* Data entries *

----

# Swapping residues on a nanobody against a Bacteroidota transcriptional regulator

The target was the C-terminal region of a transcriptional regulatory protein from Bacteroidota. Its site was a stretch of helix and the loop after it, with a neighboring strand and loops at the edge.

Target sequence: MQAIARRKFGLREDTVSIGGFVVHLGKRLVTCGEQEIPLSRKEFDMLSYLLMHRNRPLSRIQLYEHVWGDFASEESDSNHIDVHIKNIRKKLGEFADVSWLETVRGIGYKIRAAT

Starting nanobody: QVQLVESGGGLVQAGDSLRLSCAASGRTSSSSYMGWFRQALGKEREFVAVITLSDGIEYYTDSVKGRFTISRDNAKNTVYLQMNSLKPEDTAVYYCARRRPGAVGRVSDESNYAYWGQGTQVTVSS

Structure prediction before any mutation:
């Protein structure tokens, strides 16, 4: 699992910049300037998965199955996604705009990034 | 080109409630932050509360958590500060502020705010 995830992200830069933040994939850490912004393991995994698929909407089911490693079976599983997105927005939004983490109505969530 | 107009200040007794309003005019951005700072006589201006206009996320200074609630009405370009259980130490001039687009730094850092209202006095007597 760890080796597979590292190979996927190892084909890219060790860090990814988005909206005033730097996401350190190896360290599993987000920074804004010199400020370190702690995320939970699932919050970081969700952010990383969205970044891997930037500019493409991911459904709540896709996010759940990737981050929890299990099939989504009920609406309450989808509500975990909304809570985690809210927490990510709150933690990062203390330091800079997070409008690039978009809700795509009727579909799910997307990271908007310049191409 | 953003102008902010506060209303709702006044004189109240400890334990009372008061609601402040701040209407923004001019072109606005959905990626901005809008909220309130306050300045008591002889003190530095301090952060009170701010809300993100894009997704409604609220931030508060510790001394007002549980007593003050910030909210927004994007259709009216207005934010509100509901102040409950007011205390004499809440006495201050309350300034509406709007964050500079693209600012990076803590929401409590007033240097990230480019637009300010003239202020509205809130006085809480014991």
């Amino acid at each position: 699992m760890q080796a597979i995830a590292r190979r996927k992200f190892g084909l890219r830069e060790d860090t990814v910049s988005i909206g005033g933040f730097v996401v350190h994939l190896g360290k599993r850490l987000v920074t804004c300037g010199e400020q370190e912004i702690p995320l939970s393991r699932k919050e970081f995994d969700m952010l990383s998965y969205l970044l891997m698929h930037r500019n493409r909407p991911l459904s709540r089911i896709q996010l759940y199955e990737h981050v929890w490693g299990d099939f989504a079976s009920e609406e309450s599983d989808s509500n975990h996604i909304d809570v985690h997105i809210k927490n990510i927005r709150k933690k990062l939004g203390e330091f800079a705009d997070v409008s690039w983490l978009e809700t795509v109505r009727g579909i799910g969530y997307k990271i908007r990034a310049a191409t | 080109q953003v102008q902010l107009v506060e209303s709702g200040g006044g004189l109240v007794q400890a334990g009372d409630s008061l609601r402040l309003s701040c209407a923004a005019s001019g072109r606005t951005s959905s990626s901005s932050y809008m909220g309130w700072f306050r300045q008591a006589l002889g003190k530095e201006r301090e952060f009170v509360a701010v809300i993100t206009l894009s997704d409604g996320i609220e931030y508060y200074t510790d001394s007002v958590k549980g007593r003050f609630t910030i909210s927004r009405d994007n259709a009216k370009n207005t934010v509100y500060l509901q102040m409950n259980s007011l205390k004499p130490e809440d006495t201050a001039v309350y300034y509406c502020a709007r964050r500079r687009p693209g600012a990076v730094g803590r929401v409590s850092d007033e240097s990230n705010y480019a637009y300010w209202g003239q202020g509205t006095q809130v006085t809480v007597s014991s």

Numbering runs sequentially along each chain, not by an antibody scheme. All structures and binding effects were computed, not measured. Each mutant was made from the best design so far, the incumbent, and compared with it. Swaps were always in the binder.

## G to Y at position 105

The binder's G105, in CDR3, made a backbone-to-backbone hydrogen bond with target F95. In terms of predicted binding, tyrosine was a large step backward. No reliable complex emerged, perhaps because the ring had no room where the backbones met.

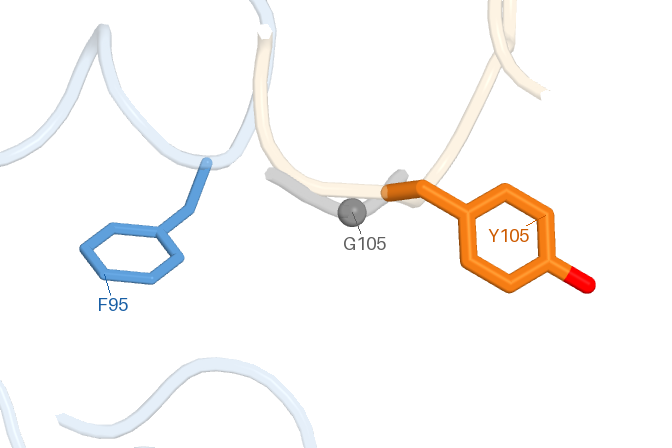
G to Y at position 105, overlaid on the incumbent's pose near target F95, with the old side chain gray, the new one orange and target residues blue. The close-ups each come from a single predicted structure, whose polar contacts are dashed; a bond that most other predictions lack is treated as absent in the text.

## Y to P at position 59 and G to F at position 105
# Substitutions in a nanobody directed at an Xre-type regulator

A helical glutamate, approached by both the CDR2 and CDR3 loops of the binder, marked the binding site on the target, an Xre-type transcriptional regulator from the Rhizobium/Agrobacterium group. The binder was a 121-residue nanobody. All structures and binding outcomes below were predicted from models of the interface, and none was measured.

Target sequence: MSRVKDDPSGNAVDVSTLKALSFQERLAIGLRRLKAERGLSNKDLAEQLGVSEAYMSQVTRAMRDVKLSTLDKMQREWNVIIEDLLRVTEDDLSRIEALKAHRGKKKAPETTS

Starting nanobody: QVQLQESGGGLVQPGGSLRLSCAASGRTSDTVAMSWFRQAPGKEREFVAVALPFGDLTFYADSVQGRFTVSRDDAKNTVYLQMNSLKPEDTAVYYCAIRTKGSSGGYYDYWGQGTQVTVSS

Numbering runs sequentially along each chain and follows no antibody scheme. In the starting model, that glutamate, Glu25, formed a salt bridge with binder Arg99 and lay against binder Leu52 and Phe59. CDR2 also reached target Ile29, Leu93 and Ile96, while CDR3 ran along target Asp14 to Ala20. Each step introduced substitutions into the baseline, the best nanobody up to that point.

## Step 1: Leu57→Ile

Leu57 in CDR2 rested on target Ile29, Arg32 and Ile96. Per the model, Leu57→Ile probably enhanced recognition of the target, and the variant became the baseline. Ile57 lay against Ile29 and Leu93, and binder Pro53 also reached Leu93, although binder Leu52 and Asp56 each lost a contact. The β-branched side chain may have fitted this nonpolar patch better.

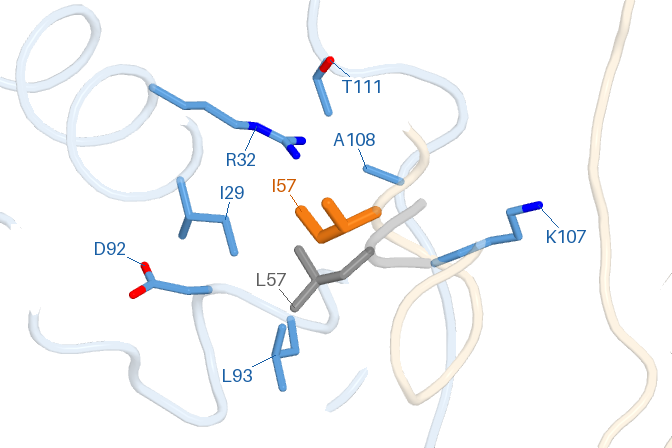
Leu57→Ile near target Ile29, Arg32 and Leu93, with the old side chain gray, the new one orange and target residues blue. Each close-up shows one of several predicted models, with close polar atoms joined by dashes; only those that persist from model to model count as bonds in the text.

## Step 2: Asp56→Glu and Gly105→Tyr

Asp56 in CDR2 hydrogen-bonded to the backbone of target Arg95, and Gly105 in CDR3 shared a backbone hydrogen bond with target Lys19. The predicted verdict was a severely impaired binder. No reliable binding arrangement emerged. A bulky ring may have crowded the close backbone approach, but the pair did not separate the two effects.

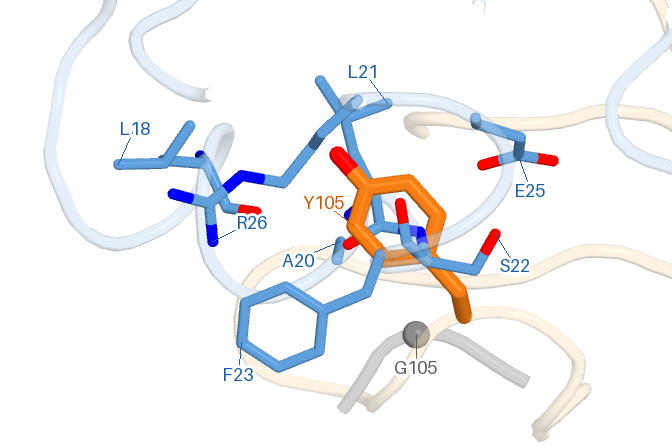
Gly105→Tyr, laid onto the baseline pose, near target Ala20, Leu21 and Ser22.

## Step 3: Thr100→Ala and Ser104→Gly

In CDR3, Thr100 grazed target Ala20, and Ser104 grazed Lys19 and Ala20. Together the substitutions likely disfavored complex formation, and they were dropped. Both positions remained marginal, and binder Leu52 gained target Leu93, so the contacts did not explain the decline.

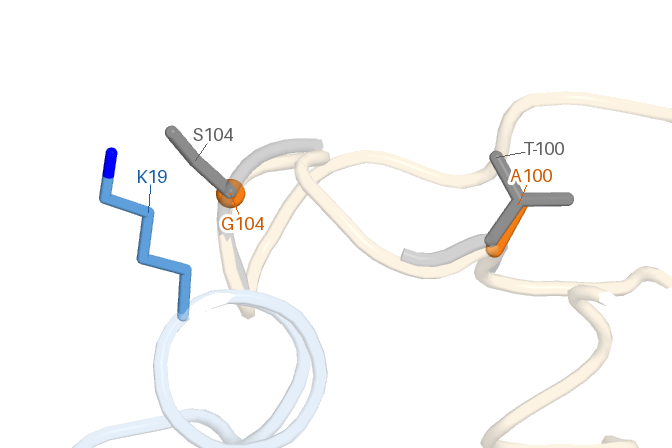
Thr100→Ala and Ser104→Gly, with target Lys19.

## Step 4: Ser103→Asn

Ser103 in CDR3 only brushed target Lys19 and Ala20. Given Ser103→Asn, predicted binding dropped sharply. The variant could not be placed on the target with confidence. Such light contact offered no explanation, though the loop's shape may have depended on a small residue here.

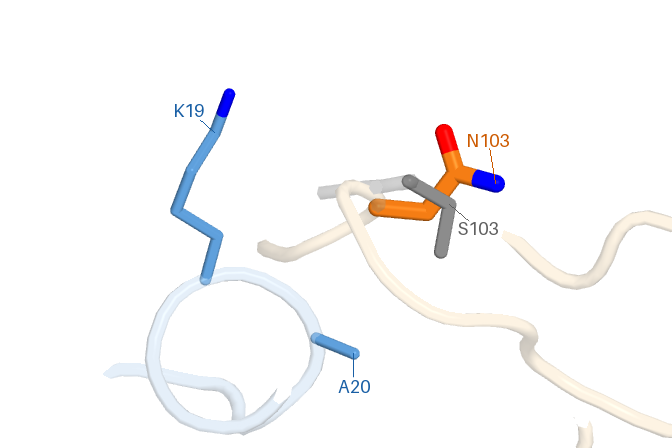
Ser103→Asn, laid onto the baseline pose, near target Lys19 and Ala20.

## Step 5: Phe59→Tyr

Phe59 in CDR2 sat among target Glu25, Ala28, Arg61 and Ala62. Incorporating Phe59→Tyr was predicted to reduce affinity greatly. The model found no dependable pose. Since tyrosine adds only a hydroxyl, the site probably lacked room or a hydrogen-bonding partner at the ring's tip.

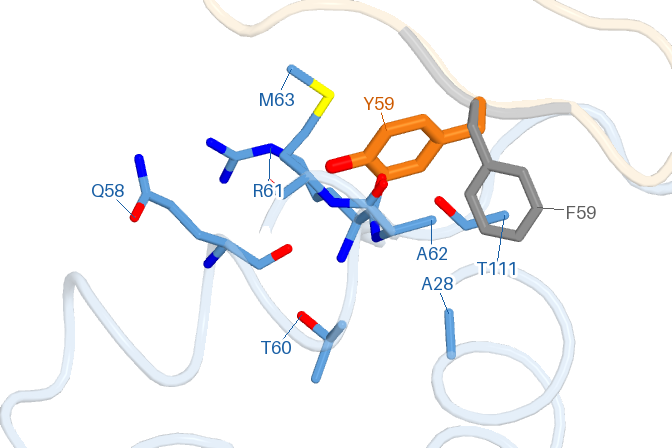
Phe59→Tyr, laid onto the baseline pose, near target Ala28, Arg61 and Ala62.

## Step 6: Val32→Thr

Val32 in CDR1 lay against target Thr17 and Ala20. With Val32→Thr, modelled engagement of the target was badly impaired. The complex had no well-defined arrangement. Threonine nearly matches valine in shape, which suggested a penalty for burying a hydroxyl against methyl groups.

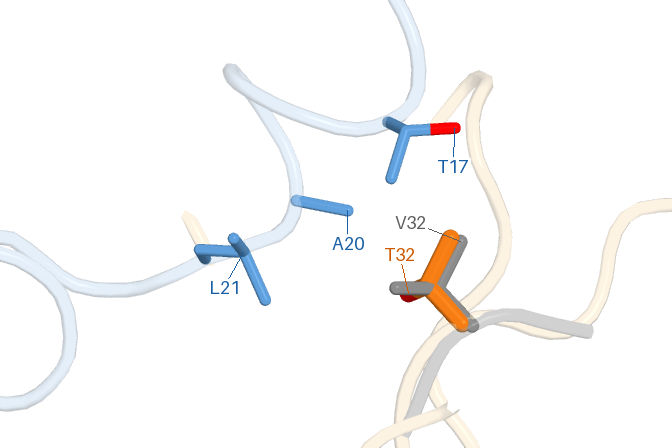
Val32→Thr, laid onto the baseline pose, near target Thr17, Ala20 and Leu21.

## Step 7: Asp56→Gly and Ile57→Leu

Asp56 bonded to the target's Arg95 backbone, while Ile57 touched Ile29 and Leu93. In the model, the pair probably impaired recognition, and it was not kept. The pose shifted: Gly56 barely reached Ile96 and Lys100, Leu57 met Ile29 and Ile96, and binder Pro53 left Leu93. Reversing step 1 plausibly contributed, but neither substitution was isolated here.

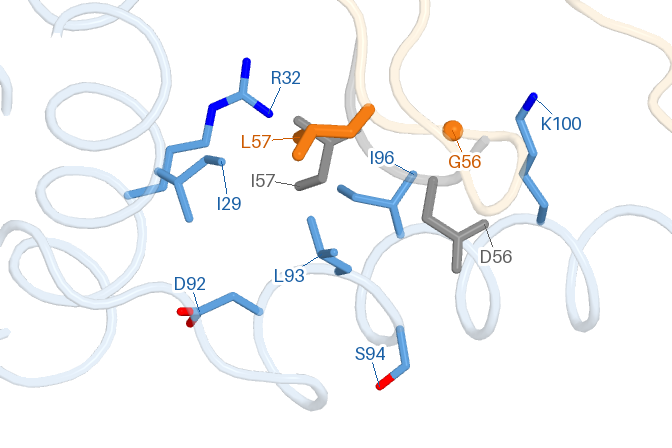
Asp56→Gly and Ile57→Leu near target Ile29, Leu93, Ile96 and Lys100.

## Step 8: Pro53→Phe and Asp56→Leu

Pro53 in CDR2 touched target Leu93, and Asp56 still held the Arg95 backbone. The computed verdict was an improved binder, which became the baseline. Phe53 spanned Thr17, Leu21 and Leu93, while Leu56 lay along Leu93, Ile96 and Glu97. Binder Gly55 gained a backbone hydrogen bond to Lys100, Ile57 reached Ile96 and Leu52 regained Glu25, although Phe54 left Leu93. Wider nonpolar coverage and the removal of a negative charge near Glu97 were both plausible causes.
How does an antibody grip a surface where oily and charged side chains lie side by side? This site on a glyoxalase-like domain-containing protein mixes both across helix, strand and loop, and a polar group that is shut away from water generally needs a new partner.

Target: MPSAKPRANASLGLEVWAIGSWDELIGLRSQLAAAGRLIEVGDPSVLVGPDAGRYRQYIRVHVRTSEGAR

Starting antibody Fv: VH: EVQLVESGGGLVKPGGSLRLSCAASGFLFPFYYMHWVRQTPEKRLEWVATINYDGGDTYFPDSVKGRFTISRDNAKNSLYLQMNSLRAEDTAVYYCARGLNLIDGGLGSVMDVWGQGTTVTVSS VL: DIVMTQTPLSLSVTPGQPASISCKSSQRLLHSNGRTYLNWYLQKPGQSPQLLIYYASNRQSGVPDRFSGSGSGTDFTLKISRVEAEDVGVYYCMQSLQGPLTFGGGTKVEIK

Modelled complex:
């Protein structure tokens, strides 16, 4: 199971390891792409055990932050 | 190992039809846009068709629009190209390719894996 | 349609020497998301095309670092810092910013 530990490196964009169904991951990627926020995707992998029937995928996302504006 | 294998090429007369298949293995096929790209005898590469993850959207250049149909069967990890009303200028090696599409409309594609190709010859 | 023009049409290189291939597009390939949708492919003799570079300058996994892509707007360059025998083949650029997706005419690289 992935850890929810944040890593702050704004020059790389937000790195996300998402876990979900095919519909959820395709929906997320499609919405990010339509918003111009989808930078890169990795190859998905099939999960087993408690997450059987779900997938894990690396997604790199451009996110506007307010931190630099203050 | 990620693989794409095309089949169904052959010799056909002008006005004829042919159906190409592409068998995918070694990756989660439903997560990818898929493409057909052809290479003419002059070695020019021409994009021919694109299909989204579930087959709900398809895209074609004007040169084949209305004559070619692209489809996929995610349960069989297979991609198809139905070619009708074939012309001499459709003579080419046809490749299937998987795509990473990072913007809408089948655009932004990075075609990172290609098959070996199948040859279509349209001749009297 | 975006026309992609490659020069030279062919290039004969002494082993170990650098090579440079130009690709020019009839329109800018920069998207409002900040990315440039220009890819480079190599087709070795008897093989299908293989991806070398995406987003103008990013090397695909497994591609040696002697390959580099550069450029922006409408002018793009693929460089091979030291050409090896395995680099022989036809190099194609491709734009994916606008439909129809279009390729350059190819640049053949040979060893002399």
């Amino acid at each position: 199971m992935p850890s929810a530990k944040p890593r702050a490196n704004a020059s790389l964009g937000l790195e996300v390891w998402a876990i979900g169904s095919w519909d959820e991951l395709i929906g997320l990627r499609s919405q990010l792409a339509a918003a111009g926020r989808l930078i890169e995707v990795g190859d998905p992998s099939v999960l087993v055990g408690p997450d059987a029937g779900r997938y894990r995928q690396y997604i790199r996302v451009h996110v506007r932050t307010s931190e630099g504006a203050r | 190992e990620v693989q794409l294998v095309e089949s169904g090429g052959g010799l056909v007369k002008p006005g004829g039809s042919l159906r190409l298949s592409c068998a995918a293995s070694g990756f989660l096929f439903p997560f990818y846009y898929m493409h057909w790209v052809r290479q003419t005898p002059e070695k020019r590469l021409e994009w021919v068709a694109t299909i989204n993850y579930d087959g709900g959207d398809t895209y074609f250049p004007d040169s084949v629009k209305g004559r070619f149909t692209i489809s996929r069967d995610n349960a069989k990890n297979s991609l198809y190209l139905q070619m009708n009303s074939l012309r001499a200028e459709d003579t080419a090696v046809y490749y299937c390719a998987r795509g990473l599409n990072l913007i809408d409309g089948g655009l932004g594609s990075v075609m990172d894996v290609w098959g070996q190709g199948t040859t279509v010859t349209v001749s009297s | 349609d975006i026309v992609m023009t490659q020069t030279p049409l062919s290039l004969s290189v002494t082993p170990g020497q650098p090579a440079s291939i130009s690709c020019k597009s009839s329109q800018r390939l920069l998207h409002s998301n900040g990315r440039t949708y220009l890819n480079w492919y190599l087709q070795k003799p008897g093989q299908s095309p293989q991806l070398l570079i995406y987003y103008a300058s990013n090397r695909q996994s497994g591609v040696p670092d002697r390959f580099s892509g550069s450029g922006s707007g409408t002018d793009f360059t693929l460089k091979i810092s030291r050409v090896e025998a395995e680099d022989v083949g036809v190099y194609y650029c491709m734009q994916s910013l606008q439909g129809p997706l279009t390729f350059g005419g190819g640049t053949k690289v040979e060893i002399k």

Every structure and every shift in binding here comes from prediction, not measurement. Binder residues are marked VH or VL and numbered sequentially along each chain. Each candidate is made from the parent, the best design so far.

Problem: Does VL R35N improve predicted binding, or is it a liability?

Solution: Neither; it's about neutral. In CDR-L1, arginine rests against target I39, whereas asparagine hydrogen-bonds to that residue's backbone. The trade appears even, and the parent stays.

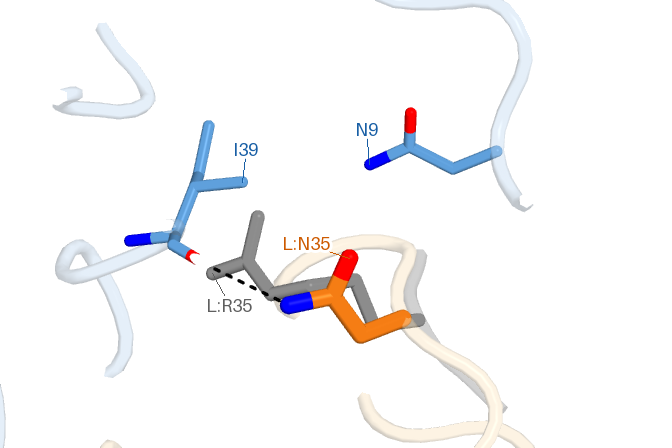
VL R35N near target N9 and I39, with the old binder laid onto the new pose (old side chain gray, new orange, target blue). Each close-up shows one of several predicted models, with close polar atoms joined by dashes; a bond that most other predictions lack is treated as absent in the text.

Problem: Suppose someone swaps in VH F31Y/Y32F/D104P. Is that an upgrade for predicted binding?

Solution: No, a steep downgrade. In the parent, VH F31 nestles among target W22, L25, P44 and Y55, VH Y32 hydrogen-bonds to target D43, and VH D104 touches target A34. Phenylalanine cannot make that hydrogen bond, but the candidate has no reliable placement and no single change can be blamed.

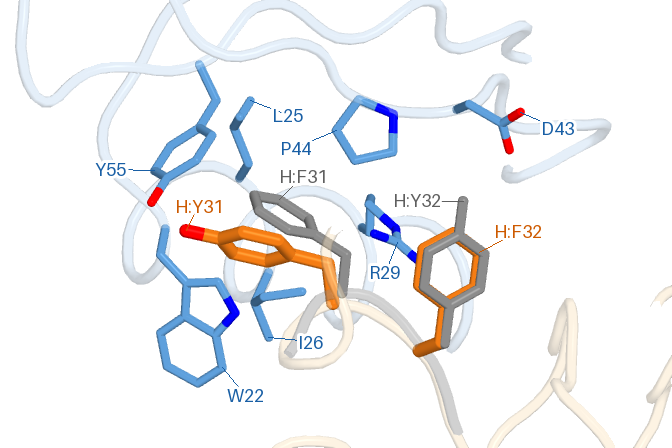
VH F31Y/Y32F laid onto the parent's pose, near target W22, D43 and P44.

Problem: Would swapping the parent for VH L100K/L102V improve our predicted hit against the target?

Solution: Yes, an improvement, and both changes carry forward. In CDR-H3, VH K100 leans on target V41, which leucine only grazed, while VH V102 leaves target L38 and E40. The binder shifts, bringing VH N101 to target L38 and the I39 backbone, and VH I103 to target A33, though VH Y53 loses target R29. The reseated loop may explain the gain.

----

* Work request *
Whenever the string "joined" shows up in a line of the records, copy that line.

* Answer box *
Leu57→Ile near target Ile29, Arg32 and Leu93, with the old side chain gray, the new one orange and target residues blue. Each close-up shows one of several predicted models, with close polar atoms joined by dashes; only those that persist from model to model count as bonds in the text.
VL R35N near target N9 and I39, with the old binder laid onto the new pose (old side chain gray, new orange, target blue). Each close-up shows one of several predicted models, with close polar atoms joined by dashes; a bond that most other predictions lack is treated as absent in the text.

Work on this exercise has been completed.